‘Catch up’ contributions were introduced on 1 July 2018, whereby any ‘unused’ contributions in the member’s concessional contributions cap could be caught up and made into their superannuation fund during the following financial years. 2019-2020 was the first time these types of contributions could be made.
It is important to note this is not a new contribution but rather a measure that allows members to boost their retirement savings. Members with lower superannuation balances will no longer lose any unused concessional contributions amounts and can use them at a future date when they are able to make additional concessional contributions into their fund.
‘Catch up’ contributions effectively allow members to contribute greater amounts than the general concessional contributions cap (currently $25,000p.a.). However, certain conditions must be met to be able to do this:
- ‘Catch up’ contributions can only be made where a member’s total superannuation balance (TSB) isless than $500,000 on the 30 June prior to the financial year in which the catch up contribution is to be made.
- Unused contributions will be available for member’s use over a 5-year rolling period; at which time they will expire if not utilised. Currently, members are entitled to catch up on up to 2 years’ worth of unused concessional contributions.

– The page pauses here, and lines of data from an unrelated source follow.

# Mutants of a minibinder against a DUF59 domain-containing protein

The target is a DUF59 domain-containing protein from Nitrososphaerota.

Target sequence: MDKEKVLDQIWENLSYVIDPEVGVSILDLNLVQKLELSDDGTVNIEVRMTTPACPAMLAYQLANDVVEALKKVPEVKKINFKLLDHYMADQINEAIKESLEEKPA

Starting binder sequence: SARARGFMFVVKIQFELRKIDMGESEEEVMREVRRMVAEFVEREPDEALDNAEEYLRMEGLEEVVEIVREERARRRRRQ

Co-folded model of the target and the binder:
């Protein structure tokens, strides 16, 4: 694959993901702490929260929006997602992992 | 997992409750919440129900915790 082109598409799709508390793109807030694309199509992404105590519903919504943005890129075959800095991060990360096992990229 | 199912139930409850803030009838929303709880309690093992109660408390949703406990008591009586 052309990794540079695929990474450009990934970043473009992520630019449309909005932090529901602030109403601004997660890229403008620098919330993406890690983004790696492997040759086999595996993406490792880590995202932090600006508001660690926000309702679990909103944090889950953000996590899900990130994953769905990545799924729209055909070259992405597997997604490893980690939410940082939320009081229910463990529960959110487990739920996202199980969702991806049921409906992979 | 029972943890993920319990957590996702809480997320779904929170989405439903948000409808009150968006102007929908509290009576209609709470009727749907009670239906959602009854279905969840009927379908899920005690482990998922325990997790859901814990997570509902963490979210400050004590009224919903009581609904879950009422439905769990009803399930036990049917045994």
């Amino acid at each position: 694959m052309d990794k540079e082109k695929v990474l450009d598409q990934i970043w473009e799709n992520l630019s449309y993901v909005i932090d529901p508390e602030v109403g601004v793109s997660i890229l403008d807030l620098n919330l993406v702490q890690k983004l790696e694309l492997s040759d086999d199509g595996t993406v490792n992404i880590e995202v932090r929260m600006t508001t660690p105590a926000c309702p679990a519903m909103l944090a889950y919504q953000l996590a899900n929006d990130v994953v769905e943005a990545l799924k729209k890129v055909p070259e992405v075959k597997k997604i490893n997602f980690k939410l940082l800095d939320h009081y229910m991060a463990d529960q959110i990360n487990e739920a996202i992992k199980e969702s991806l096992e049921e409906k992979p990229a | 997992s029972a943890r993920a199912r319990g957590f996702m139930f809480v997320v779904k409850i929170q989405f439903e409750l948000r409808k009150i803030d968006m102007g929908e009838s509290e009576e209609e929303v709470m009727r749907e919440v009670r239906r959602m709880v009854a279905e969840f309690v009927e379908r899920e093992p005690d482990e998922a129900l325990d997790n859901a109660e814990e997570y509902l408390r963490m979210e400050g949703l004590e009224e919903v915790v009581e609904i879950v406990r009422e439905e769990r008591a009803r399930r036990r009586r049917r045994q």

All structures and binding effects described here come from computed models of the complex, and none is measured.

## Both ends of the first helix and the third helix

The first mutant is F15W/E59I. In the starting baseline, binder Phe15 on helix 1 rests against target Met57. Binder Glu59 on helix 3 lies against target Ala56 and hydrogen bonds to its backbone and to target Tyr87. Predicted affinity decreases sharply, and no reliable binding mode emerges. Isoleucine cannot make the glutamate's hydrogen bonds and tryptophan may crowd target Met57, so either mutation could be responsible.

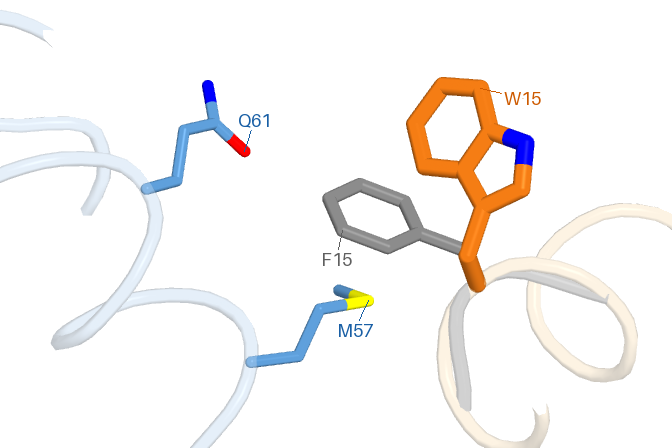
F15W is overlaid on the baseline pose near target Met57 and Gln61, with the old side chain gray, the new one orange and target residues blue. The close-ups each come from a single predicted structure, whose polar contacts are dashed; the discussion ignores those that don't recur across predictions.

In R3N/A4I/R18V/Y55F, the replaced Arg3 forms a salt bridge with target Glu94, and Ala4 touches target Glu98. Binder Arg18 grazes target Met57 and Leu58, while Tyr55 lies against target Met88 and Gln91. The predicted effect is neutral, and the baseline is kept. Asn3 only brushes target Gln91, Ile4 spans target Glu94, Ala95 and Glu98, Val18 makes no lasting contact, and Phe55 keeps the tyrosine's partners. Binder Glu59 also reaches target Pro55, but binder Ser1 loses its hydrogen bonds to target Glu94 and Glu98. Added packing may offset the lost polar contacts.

A member will be able to make additional concessional contributions, by applying previously unused concessional contributions cap amounts from the past two years (i.e. since 1 July 2018) without exceeding the concessional contribution cap.
In the 2018-19 financial year, Layla’s employer made superannuation guarantee contributions of $10,000 on her behalf to her superannuation fund. Layla did not make any deductible personal superannuation contributions to her fund.
The concessional contributions cap for the 2018-19 financial year was $25,000. Layla’s unused concessional contributions cap amount for the 2018-19 financial year is, therefore, $15,000 which can be carried forward and utilised over the next 5 years.
As a result, for the 2019-20 financial year, Layla could contribute up to $40,000 of concessional contributions, assuming her TSB on 30 June 2019 was less than $500,000.
During 2019-20 financial year, Layla’s employer again made superannuation guarantee contributions of $12,000 on her behalf into her superannuation fund. Layla also decided to make a deductible personal contribution into her fund of $10,000 to boost her retirement benefits. Her TSB at 30 June 2020 is still less than $500,000.
|General contribution cap||$25,000||$25,000||$25,000||$27,500|
|Concessional contribution made||$10,000||$12,000|
|Unused concessional contributions made||Nil||$10,000|
|Annual carry forward unused amount||$15,000||$13,000|
|Total carry forward cap accrued||$15,000||$18,000||$18,000|
During the current financial year (2020-21), Layla could make a concessional contribution into the fund of up to $43,000 without breaching the concessional cap.
Where a members TSB creeps over $500,000 for a financial year, does not mean that they lose the benefit of unused concessional contributions from accumulating. They will always accumulate. An assessment then needs to be made as to whether they can be utilised by the member.
Moving into the 2021-22 financial year, where the concessional contribution cap is set to increase to $27,500, will provide increased contribution capacity and a member’s unused concessional contributions will be based on this amount. This can create a greater unused amount that could be utilised over the coming years.
In the example above, as an alternative, Layla could accumulate her unused concessional contributions over the next 5 years and plan to make a larger contribution later when the following situations might arise:
- Expecting a large capital gain on the sale of assets. Layla could use proceeds to fund personal deductible contributions to minimise her personal tax liability.
- Contributing an annual bonus or a windfall into super.
- Salary sacrificing larger amounts into super.
- Splitting amounts with a spouse.
The members TSB must be considered at the time of contribution to ensure eligibility.